* **Task**
Once you find the line with "F55Q with target R34, S37, R38 and A41." in the data below, transcribe exactly each line from there to the line with "## F55I+R106Q", inclusive, and nothing else. Drop the pictures.

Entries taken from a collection
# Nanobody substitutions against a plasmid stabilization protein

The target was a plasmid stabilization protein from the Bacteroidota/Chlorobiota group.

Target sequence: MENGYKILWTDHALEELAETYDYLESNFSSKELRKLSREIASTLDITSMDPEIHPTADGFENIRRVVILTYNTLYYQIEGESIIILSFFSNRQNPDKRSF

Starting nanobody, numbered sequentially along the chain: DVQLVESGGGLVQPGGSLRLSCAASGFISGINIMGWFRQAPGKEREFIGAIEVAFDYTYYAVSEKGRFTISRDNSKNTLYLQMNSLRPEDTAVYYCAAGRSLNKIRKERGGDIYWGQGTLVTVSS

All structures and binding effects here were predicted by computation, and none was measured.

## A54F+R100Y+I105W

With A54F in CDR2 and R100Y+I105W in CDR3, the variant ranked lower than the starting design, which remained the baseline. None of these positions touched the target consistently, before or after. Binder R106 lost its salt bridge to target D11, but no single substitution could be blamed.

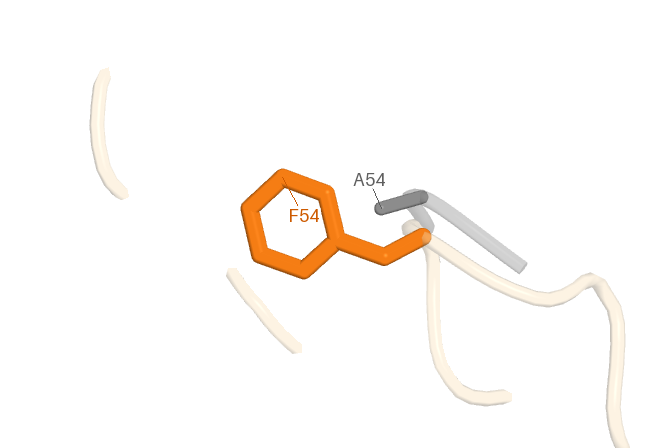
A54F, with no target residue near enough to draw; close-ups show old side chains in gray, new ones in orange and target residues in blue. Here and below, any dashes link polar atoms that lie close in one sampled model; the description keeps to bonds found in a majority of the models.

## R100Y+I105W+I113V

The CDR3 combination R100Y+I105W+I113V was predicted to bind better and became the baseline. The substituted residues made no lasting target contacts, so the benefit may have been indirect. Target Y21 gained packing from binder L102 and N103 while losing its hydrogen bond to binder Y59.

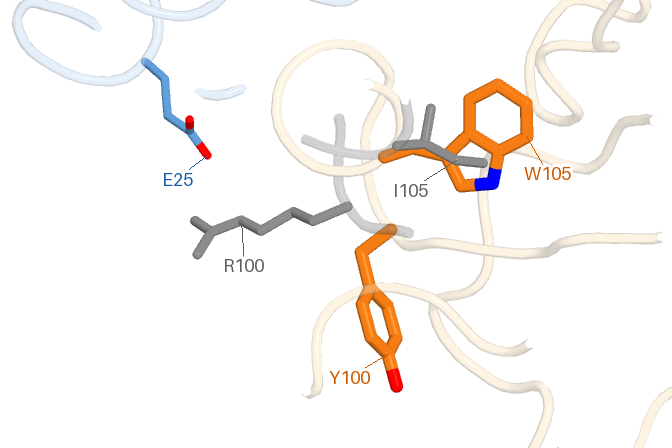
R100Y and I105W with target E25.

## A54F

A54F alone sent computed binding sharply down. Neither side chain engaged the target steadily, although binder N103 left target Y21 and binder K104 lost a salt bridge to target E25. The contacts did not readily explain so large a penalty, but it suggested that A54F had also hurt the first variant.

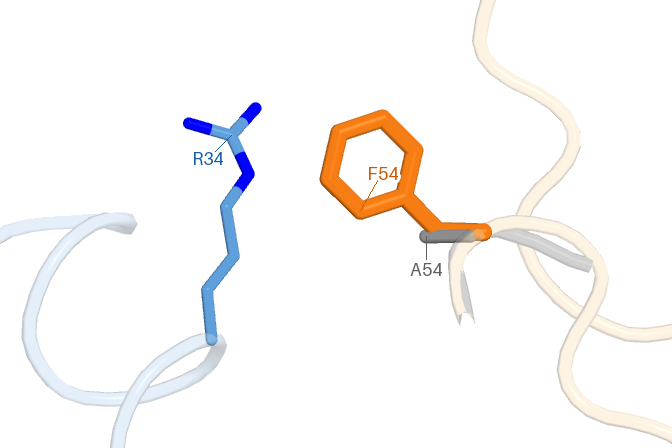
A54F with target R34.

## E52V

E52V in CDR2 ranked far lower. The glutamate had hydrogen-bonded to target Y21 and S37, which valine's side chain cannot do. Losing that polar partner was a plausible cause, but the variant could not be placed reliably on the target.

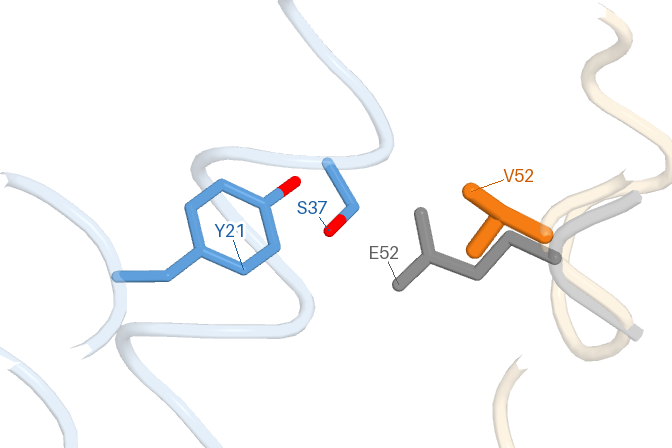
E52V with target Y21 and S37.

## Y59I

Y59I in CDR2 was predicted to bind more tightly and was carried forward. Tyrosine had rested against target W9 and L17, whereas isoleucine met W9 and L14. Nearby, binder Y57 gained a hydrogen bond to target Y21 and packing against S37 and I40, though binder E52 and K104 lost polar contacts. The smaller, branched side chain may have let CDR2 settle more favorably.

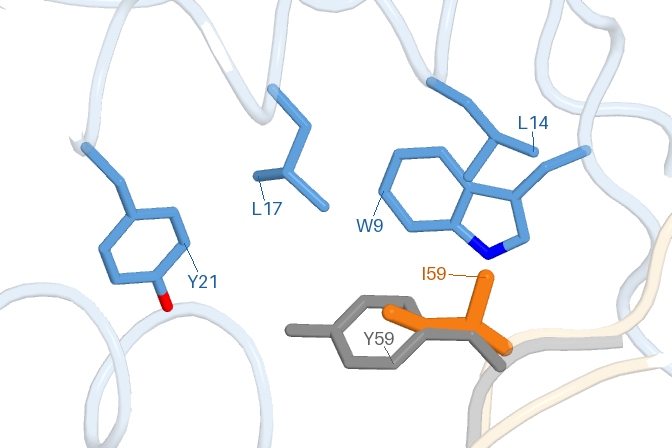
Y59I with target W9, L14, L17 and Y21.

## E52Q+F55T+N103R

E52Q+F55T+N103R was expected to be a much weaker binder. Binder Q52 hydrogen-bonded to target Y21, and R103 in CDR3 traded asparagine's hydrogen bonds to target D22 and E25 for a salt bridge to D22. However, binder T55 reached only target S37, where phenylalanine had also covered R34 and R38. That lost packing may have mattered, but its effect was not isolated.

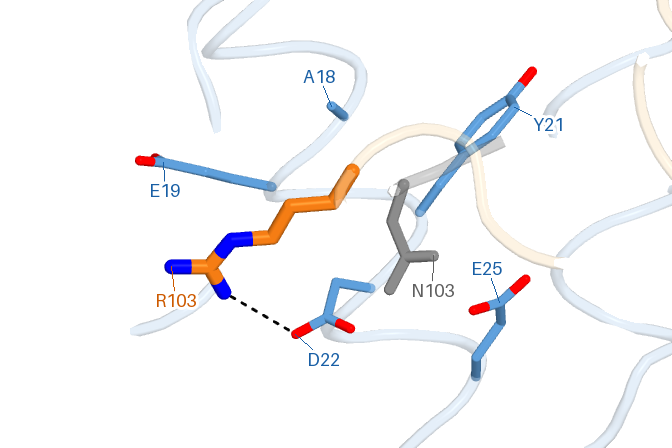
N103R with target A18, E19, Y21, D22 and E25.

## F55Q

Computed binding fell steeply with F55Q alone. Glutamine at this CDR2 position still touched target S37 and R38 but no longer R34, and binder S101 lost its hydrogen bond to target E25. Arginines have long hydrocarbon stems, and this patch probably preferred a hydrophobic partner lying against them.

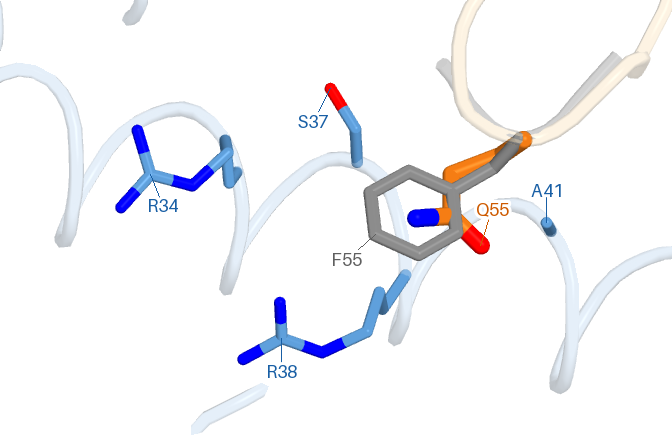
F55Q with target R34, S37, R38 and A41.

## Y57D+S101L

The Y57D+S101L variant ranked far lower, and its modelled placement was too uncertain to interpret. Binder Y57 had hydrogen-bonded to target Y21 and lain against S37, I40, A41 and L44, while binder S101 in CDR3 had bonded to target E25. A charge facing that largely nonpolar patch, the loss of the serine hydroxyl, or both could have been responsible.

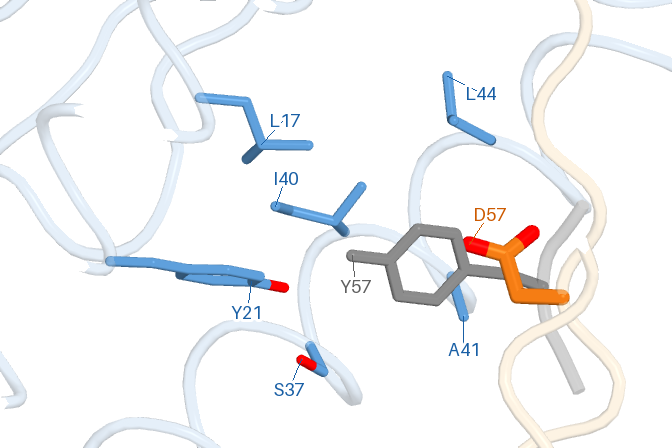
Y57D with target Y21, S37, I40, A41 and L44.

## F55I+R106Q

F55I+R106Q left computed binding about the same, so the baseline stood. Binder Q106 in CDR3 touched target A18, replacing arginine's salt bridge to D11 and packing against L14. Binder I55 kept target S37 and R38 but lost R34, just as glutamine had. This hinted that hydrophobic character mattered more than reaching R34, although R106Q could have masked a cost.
--
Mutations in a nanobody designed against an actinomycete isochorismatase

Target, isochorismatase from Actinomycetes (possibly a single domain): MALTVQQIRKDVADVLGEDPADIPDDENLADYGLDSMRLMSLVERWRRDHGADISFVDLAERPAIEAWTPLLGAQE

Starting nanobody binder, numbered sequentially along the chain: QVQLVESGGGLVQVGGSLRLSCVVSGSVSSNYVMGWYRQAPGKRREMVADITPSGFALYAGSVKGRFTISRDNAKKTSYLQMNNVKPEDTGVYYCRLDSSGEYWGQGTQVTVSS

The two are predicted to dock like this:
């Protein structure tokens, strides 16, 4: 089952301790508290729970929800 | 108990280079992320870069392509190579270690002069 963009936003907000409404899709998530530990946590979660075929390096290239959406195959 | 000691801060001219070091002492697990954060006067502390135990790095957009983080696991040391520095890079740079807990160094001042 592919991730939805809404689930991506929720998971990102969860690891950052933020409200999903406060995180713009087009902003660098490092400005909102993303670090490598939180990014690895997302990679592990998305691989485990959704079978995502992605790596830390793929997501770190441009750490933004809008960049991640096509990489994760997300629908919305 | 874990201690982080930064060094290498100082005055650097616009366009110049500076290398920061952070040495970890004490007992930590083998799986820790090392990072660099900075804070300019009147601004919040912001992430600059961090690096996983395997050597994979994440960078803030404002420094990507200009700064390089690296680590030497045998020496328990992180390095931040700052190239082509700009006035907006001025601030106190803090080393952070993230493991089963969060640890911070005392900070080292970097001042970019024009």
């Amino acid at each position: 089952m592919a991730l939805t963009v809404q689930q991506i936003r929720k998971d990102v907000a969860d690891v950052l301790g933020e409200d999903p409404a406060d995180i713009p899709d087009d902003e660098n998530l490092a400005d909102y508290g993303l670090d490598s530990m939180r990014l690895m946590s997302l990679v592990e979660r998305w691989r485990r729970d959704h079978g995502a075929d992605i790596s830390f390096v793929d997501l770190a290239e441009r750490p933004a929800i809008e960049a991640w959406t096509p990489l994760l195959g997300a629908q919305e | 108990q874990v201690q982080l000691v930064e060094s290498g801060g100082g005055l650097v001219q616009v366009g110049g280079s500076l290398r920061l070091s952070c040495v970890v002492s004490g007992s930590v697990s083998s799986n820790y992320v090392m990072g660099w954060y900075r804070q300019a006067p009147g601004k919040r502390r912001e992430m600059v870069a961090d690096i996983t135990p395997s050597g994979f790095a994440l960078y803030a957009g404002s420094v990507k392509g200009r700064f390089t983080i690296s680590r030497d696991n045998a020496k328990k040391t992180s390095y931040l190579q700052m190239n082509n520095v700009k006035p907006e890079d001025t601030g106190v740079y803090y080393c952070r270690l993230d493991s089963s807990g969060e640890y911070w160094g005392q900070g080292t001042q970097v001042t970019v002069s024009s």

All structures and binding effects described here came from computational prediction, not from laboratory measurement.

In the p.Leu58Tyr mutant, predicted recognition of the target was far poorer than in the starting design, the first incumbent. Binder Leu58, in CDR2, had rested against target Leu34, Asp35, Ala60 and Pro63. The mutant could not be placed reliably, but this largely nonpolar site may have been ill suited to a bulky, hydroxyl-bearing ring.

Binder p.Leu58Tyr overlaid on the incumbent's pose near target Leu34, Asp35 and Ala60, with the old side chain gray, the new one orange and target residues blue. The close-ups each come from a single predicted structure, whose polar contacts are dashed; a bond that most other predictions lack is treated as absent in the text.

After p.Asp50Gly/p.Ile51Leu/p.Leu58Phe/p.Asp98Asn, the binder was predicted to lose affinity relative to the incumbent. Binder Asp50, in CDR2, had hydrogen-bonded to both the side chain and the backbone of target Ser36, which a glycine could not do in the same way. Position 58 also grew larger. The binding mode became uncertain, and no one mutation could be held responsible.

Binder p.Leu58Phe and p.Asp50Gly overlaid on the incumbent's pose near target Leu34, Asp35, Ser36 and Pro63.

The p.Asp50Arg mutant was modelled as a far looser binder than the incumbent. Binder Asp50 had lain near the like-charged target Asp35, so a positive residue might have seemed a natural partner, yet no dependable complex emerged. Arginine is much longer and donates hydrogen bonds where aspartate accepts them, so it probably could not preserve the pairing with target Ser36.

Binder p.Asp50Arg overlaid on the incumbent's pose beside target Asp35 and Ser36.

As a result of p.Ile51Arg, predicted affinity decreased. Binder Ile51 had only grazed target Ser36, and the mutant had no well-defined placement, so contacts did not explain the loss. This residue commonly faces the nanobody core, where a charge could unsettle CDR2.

* **Exercise response**
F55Q with target R34, S37, R38 and A41.

## Y57D+S101L

The Y57D+S101L variant ranked far lower, and its modelled placement was too uncertain to interpret. Binder Y57 had hydrogen-bonded to target Y21 and lain against S37, I40, A41 and L44, while binder S101 in CDR3 had bonded to target E25. A charge facing that largely nonpolar patch, the loss of the serine hydroxyl, or both could have been responsible.

Y57D with target Y21, S37, I40, A41 and L44.

## F55I+R106Q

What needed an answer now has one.